Ivica Jozić

Personal information
- Date of birth: 22 July 1969 (age 56)
- Place of birth: Mostar, SFR Yugoslavia
- Height: 1.76 m (5 ft 9 in)
- Position: Midfielder

Senior career*
- Years: Team / Apps / (Gls)
- 0000–1991: FK Sarajevo
- 1991–1992: STV Horst-Emscher
- 1992–1993: Schalke 04 II
- 1993–1995: SG Wattenscheid 09 / 36 / (7)
- 1995: VfL Wolfsburg / 4 / (0)
- 1995–1996: FC Antwerp / 2 / (0)
- 1996–1997: → Waregem (loan) / 12 / (1)
- 1998: Rot-Weiss Essen / 6 / (0)
- 1998–2000: BV Cloppenburg / 44 / (10)
- 2000–2002: VfB Oldenburg / 56 / (17)
- 2002–2004: SV Wilhelmshaven / 36 / (6)

International career
- 1996: Bosnia and Herzegovina / 1 / (0)

= Ivica Jozić =

Bosnia-Herzegovinian footballer (born 1969)

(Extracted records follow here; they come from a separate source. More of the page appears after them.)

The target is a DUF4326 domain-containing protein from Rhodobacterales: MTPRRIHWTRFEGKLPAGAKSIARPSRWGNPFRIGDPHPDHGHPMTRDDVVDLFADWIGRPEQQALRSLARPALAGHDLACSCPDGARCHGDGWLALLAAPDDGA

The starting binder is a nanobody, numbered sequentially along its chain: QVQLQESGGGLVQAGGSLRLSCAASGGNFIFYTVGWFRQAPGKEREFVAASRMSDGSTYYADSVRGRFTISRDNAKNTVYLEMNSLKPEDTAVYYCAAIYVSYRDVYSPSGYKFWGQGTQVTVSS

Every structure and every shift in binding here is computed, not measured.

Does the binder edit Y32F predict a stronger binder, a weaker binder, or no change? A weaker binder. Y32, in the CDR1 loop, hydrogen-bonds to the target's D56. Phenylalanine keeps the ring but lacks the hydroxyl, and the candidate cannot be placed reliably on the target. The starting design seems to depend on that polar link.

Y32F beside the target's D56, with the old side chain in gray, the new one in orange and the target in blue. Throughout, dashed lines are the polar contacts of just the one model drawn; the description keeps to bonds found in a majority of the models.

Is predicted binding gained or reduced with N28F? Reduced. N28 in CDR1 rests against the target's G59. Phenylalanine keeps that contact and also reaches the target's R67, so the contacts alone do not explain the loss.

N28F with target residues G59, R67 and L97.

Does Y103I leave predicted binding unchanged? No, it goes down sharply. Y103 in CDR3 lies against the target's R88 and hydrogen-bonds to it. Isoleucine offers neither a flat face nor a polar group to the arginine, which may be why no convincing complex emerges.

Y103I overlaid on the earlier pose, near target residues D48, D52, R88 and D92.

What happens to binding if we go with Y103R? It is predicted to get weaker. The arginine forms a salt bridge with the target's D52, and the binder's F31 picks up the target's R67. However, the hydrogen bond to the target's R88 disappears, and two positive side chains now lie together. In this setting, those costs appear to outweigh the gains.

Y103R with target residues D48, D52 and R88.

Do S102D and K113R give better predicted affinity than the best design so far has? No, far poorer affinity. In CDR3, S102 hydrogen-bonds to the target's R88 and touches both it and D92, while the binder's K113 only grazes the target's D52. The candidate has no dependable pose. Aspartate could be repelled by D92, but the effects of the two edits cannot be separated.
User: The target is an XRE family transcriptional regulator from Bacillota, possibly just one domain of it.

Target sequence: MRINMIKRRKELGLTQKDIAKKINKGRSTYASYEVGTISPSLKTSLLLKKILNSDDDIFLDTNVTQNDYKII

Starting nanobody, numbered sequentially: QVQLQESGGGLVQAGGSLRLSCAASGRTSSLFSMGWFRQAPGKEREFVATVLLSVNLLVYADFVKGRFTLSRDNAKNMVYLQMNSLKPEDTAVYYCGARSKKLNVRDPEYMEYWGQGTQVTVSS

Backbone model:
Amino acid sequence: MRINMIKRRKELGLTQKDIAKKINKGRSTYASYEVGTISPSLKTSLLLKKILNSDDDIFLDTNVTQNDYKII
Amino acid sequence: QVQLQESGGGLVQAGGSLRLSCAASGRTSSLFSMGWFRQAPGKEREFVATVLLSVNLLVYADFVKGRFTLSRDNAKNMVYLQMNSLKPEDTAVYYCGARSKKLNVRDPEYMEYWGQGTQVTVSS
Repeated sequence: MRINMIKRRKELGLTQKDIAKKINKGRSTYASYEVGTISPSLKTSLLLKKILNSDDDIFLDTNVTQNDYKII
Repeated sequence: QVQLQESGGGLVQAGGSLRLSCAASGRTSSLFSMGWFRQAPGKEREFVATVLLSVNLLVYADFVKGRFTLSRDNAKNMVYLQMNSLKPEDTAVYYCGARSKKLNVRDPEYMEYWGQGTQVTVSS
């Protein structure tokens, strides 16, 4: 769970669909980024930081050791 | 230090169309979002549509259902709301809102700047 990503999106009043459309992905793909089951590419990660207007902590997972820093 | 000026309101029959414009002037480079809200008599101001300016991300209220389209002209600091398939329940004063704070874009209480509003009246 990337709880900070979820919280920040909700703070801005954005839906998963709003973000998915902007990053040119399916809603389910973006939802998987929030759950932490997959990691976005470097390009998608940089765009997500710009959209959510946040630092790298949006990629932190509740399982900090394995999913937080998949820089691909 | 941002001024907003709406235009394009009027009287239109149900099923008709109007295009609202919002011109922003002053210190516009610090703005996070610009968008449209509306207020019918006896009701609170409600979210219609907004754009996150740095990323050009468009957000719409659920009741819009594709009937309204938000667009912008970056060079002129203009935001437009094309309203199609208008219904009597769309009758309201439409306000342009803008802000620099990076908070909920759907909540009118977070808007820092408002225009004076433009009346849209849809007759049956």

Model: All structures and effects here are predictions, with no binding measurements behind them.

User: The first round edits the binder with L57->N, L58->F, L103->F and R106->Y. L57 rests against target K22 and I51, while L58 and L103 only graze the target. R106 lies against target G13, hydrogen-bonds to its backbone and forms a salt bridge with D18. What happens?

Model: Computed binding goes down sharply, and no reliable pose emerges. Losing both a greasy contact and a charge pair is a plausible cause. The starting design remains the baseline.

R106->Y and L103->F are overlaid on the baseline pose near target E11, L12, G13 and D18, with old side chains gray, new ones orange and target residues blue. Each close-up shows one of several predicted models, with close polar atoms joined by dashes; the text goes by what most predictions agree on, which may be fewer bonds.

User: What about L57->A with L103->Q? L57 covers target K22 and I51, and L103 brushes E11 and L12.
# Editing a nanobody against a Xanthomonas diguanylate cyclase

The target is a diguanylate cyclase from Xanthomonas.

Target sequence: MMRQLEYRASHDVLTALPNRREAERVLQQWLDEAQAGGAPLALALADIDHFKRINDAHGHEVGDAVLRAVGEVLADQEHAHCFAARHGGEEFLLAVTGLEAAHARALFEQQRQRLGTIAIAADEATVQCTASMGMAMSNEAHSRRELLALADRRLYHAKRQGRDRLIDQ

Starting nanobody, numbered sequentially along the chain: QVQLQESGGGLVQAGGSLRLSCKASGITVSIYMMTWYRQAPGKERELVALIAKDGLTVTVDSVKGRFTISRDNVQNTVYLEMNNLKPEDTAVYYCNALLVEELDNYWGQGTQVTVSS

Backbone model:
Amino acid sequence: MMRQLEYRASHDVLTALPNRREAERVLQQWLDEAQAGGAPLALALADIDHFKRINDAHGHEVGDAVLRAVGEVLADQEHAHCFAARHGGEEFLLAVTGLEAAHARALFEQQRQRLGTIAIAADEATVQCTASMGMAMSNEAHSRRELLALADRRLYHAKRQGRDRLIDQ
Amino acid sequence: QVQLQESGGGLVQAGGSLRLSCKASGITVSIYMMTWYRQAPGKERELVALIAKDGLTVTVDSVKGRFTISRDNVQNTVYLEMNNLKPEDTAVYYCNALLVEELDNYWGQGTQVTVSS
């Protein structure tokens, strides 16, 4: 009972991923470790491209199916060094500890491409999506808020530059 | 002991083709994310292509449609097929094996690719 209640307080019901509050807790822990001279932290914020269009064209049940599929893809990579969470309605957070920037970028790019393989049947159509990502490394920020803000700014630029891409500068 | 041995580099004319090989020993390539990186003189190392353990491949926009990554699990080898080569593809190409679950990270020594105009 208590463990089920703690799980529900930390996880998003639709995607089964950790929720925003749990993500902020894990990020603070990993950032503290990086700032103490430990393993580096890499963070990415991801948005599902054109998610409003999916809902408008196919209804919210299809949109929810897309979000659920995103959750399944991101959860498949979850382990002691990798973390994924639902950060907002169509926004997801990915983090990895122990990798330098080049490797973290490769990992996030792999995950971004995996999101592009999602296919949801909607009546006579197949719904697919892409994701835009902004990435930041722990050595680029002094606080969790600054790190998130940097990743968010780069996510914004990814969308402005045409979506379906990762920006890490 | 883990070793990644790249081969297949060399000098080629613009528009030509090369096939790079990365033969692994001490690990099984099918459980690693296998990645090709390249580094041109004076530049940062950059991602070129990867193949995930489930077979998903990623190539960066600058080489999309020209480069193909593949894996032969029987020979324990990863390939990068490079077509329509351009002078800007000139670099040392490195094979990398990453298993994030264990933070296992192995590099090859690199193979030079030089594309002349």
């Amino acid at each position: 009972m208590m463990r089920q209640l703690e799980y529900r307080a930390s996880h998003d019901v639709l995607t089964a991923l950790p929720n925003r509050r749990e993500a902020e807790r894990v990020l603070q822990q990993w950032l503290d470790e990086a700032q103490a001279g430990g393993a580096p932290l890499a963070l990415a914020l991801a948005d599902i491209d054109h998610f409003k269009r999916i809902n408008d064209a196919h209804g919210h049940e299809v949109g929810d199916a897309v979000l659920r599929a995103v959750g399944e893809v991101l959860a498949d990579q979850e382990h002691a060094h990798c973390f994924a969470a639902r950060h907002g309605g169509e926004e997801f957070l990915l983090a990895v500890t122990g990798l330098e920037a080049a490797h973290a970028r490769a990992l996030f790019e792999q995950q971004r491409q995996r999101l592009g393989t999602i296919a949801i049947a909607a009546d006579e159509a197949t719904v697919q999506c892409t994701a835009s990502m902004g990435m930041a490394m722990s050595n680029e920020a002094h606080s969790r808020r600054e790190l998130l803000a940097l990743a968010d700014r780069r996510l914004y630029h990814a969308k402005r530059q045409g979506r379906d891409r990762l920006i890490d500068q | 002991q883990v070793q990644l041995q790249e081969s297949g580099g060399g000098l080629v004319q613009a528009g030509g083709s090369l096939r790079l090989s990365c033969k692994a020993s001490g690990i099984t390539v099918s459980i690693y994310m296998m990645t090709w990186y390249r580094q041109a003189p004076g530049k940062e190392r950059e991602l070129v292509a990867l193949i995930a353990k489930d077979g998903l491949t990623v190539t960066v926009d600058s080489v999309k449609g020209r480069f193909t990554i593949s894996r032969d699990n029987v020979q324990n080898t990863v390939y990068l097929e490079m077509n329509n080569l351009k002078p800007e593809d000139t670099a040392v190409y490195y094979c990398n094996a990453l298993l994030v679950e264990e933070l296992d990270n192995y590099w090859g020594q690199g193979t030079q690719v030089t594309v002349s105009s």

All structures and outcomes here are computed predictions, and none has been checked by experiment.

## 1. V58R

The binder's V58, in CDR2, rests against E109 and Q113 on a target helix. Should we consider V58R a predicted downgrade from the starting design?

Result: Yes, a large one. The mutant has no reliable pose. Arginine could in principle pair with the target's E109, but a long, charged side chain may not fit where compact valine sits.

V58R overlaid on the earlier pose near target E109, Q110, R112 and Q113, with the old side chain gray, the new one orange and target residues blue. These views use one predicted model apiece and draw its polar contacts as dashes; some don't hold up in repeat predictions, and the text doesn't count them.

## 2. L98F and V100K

Ivica Jozić (born 22 July 1969) is a Bosnian-Herzegovinian former professional footballer who played as a midfielder. He spent most of his career in Germany.

==International career==
Jozić earned one cap for the Bosnia and Herzegovina national team, playing the full match in a 0–0 draw against Albania on 24 April 1996 in Zenica.